In the case of Fascism and Nazism, the only two fascisms to have formed a
government autonomously as a result of a successful (and partly ‘legal’) assault
on state power, I have integrated my analysis into an historical overview of their
evolution from movement to regime. This is for the benefit both of the general
reader new to the subject and of those experts familiar with one but not the other.
To bring out the structural kinship in the political ecology and geology of the
many more highly disparate varieties of fascisms which in one way or another
remained abortive revolutionary movements, Chapters 5 and 6 provide satellite
photos, or artist's impressions, of vast areas of fascist terrain, parts of which may
be well trodden by some readers on the ground but completely new to others.
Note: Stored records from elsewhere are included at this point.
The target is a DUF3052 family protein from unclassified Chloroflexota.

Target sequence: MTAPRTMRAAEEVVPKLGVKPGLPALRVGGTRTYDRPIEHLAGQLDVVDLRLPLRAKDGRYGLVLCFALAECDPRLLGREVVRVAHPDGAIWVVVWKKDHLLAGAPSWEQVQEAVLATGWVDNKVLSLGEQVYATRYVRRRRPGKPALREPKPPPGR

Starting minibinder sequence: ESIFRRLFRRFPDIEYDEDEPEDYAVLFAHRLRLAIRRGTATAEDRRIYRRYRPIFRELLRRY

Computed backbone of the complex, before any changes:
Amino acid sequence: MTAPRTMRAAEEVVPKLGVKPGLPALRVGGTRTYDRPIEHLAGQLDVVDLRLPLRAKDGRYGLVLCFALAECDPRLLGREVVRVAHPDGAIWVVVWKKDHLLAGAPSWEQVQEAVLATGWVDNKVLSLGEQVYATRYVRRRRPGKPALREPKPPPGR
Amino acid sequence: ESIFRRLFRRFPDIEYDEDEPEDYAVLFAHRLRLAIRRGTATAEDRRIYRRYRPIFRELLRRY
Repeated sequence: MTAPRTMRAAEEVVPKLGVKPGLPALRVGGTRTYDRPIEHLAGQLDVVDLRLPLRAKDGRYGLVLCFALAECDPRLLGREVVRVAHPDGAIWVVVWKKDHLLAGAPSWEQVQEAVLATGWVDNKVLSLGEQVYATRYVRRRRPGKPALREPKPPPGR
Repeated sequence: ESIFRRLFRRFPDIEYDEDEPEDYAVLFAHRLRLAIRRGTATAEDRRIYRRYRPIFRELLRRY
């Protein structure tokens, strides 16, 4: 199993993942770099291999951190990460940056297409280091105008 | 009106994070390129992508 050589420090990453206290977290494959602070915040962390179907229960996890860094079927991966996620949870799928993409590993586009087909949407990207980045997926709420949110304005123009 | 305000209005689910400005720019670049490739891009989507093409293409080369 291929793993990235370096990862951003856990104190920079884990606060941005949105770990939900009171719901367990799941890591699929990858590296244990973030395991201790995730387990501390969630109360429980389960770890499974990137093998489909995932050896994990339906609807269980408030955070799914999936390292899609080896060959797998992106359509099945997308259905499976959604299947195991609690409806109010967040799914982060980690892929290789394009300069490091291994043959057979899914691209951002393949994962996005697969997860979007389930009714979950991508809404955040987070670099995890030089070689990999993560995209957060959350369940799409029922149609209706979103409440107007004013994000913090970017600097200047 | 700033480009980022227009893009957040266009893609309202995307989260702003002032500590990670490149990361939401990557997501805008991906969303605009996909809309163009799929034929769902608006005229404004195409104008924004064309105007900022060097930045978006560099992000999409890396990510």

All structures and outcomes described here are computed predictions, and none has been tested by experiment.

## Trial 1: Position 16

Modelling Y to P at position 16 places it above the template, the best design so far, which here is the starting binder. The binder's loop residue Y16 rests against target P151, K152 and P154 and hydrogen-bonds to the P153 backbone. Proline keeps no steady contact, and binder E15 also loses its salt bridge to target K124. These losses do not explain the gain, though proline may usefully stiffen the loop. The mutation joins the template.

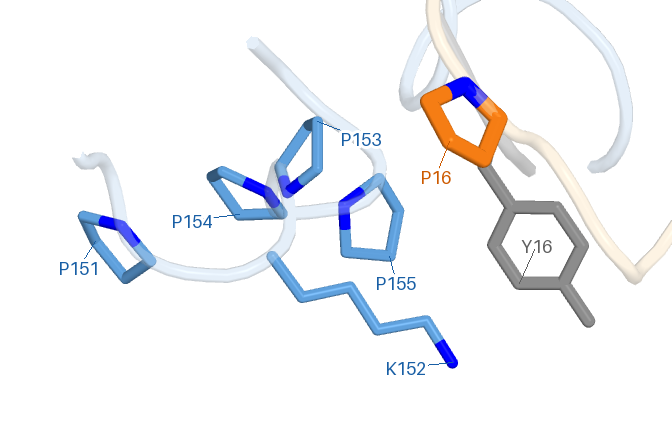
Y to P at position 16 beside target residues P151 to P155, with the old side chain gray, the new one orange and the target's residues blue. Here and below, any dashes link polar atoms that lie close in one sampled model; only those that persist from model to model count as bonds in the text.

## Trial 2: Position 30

My aim throughout has not been to offer a ‘potted history’ of fascism but rather
to throw into relief the high degree of cohesion which ‘structurally’ underlies the
extraordinary surface heterogeneity of its ideology and at the same time to
identify the veins of regularity which run through the apparent chaos of the fates
which befall its various manifestations. Such a book clearly runs the risk of
being neither the fish of a general reader nor the fowl of a specialist text, but I
hope that all those fascinated by the enigma of fascism will find that, like the
curate's egg, it is at least edible in parts.